Directions
Below are records to print word for word; include none of their pictures.

(Source records)
════════════════

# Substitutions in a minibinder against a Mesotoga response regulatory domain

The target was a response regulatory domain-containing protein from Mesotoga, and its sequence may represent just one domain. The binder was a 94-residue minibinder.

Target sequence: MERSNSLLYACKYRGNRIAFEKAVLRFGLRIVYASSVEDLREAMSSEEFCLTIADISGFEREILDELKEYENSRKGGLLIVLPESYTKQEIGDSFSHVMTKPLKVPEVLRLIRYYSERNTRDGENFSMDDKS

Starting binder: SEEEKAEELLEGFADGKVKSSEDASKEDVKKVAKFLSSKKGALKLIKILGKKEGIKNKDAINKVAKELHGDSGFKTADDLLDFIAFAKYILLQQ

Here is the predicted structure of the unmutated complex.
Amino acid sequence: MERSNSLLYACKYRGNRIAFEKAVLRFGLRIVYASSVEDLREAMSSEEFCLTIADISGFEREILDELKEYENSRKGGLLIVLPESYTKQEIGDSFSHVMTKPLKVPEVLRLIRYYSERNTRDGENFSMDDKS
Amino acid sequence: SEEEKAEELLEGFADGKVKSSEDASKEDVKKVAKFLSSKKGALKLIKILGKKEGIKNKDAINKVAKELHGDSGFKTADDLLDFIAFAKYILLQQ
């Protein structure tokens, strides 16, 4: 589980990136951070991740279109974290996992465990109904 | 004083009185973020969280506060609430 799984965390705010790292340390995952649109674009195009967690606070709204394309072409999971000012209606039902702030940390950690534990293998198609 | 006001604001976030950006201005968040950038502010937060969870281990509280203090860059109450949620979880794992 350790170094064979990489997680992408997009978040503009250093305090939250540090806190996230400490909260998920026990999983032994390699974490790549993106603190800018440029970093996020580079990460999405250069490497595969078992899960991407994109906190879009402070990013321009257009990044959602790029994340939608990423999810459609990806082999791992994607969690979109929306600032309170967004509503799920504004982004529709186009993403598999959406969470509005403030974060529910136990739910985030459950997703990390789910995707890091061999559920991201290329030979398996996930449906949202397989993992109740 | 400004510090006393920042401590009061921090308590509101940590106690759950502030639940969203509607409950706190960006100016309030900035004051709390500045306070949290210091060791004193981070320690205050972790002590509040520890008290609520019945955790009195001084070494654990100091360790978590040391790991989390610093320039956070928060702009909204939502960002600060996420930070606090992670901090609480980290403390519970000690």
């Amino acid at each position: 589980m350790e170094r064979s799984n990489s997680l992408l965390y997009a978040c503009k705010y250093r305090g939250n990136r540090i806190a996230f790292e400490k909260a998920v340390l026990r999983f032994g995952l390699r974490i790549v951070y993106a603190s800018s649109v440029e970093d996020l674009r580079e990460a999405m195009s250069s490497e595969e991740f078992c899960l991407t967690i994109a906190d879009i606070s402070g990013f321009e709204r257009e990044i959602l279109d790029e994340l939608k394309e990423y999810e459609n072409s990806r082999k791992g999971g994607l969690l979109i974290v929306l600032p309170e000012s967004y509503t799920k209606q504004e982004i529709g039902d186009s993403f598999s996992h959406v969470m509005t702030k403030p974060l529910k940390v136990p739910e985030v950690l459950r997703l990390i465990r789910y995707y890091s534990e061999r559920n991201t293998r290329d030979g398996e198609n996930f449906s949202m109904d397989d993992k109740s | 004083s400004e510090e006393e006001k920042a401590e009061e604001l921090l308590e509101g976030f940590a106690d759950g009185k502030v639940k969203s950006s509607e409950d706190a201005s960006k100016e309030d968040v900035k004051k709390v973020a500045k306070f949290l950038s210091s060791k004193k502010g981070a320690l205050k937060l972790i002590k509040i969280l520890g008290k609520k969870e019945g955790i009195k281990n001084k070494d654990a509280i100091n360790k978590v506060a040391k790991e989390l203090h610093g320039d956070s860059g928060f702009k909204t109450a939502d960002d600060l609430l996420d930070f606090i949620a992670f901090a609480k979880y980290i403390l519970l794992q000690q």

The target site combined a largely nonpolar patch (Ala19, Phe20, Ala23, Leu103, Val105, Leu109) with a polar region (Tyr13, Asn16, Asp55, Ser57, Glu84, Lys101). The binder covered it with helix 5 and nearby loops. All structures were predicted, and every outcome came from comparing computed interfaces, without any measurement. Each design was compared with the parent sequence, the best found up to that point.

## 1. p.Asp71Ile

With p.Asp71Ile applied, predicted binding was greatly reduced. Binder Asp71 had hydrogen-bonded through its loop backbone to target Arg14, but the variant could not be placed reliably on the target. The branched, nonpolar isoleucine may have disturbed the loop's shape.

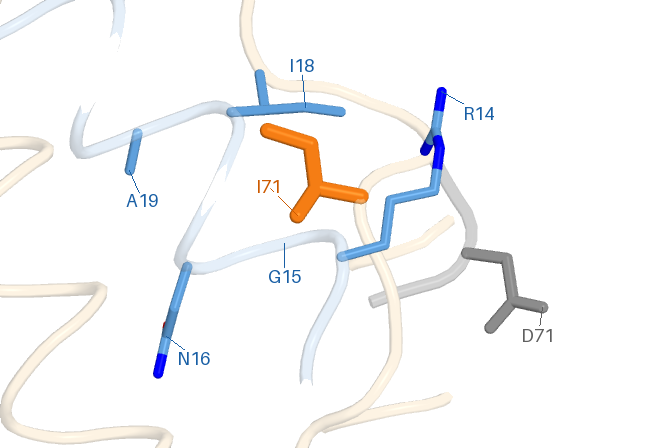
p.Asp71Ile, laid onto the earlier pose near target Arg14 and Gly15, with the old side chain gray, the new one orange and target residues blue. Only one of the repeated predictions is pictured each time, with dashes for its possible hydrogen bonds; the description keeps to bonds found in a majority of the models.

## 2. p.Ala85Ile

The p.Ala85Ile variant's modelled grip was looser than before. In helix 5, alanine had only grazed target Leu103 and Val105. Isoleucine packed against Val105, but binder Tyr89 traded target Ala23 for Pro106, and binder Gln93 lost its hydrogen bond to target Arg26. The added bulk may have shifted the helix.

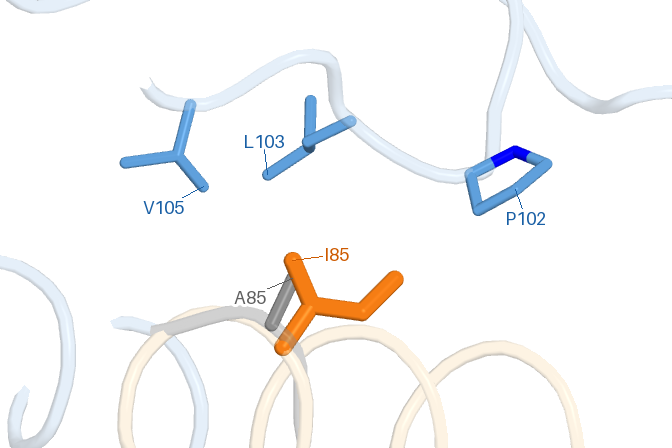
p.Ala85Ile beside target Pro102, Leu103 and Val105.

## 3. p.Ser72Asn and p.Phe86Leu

════════════════

Response for this exercise
# Substitutions in a minibinder against a Mesotoga response regulatory domain

The target was a response regulatory domain-containing protein from Mesotoga, and its sequence may represent just one domain. The binder was a 94-residue minibinder.

Target sequence: MERSNSLLYACKYRGNRIAFEKAVLRFGLRIVYASSVEDLREAMSSEEFCLTIADISGFEREILDELKEYENSRKGGLLIVLPESYTKQEIGDSFSHVMTKPLKVPEVLRLIRYYSERNTRDGENFSMDDKS

Starting binder: SEEEKAEELLEGFADGKVKSSEDASKEDVKKVAKFLSSKKGALKLIKILGKKEGIKNKDAINKVAKELHGDSGFKTADDLLDFIAFAKYILLQQ

Here is the predicted structure of the unmutated complex.
Amino acid sequence: MERSNSLLYACKYRGNRIAFEKAVLRFGLRIVYASSVEDLREAMSSEEFCLTIADISGFEREILDELKEYENSRKGGLLIVLPESYTKQEIGDSFSHVMTKPLKVPEVLRLIRYYSERNTRDGENFSMDDKS
Amino acid sequence: SEEEKAEELLEGFADGKVKSSEDASKEDVKKVAKFLSSKKGALKLIKILGKKEGIKNKDAINKVAKELHGDSGFKTADDLLDFIAFAKYILLQQ
């Protein structure tokens, strides 16, 4: 589980990136951070991740279109974290996992465990109904 | 004083009185973020969280506060609430 799984965390705010790292340390995952649109674009195009967690606070709204394309072409999971000012209606039902702030940390950690534990293998198609 | 006001604001976030950006201005968040950038502010937060969870281990509280203090860059109450949620979880794992 350790170094064979990489997680992408997009978040503009250093305090939250540090806190996230400490909260998920026990999983032994390699974490790549993106603190800018440029970093996020580079990460999405250069490497595969078992899960991407994109906190879009402070990013321009257009990044959602790029994340939608990423999810459609990806082999791992994607969690979109929306600032309170967004509503799920504004982004529709186009993403598999959406969470509005403030974060529910136990739910985030459950997703990390789910995707890091061999559920991201290329030979398996996930449906949202397989993992109740 | 400004510090006393920042401590009061921090308590509101940590106690759950502030639940969203509607409950706190960006100016309030900035004051709390500045306070949290210091060791004193981070320690205050972790002590509040520890008290609520019945955790009195001084070494654990100091360790978590040391790991989390610093320039956070928060702009909204939502960002600060996420930070606090992670901090609480980290403390519970000690």
């Amino acid at each position: 589980m350790e170094r064979s799984n990489s997680l992408l965390y997009a978040c503009k705010y250093r305090g939250n990136r540090i806190a996230f790292e400490k909260a998920v340390l026990r999983f032994g995952l390699r974490i790549v951070y993106a603190s800018s649109v440029e970093d996020l674009r580079e990460a999405m195009s250069s490497e595969e991740f078992c899960l991407t967690i994109a906190d879009i606070s402070g990013f321009e709204r257009e990044i959602l279109d790029e994340l939608k394309e990423y999810e459609n072409s990806r082999k791992g999971g994607l969690l979109i974290v929306l600032p309170e000012s967004y509503t799920k209606q504004e982004i529709g039902d186009s993403f598999s996992h959406v969470m509005t702030k403030p974060l529910k940390v136990p739910e985030v950690l459950r997703l990390i465990r789910y995707y890091s534990e061999r559920n991201t293998r290329d030979g398996e198609n996930f449906s949202m109904d397989d993992k109740s | 004083s400004e510090e006393e006001k920042a401590e009061e604001l921090l308590e509101g976030f940590a106690d759950g009185k502030v639940k969203s950006s509607e409950d706190a201005s960006k100016e309030d968040v900035k004051k709390v973020a500045k306070f949290l950038s210091s060791k004193k502010g981070a320690l205050k937060l972790i002590k509040i969280l520890g008290k609520k969870e019945g955790i009195k281990n001084k070494d654990a509280i100091n360790k978590v506060a040391k790991e989390l203090h610093g320039d956070s860059g928060f702009k909204t109450a939502d960002d600060l609430l996420d930070f606090i949620a992670f901090a609480k979880y980290i403390l519970l794992q000690q």

The target site combined a largely nonpolar patch (Ala19, Phe20, Ala23, Leu103, Val105, Leu109) with a polar region (Tyr13, Asn16, Asp55, Ser57, Glu84, Lys101). The binder covered it with helix 5 and nearby loops. All structures were predicted, and every outcome came from comparing computed interfaces, without any measurement. Each design was compared with the parent sequence, the best found up to that point.

## 1. p.Asp71Ile

With p.Asp71Ile applied, predicted binding was greatly reduced. Binder Asp71 had hydrogen-bonded through its loop backbone to target Arg14, but the variant could not be placed reliably on the target. The branched, nonpolar isoleucine may have disturbed the loop's shape.

p.Asp71Ile, laid onto the earlier pose near target Arg14 and Gly15, with the old side chain gray, the new one orange and target residues blue. Only one of the repeated predictions is pictured each time, with dashes for its possible hydrogen bonds; the description keeps to bonds found in a majority of the models.

## 2. p.Ala85Ile

The p.Ala85Ile variant's modelled grip was looser than before. In helix 5, alanine had only grazed target Leu103 and Val105. Isoleucine packed against Val105, but binder Tyr89 traded target Ala23 for Pro106, and binder Gln93 lost its hydrogen bond to target Arg26. The added bulk may have shifted the helix.

p.Ala85Ile beside target Pro102, Leu103 and Val105.

## 3. p.Ser72Asn and p.Phe86Leu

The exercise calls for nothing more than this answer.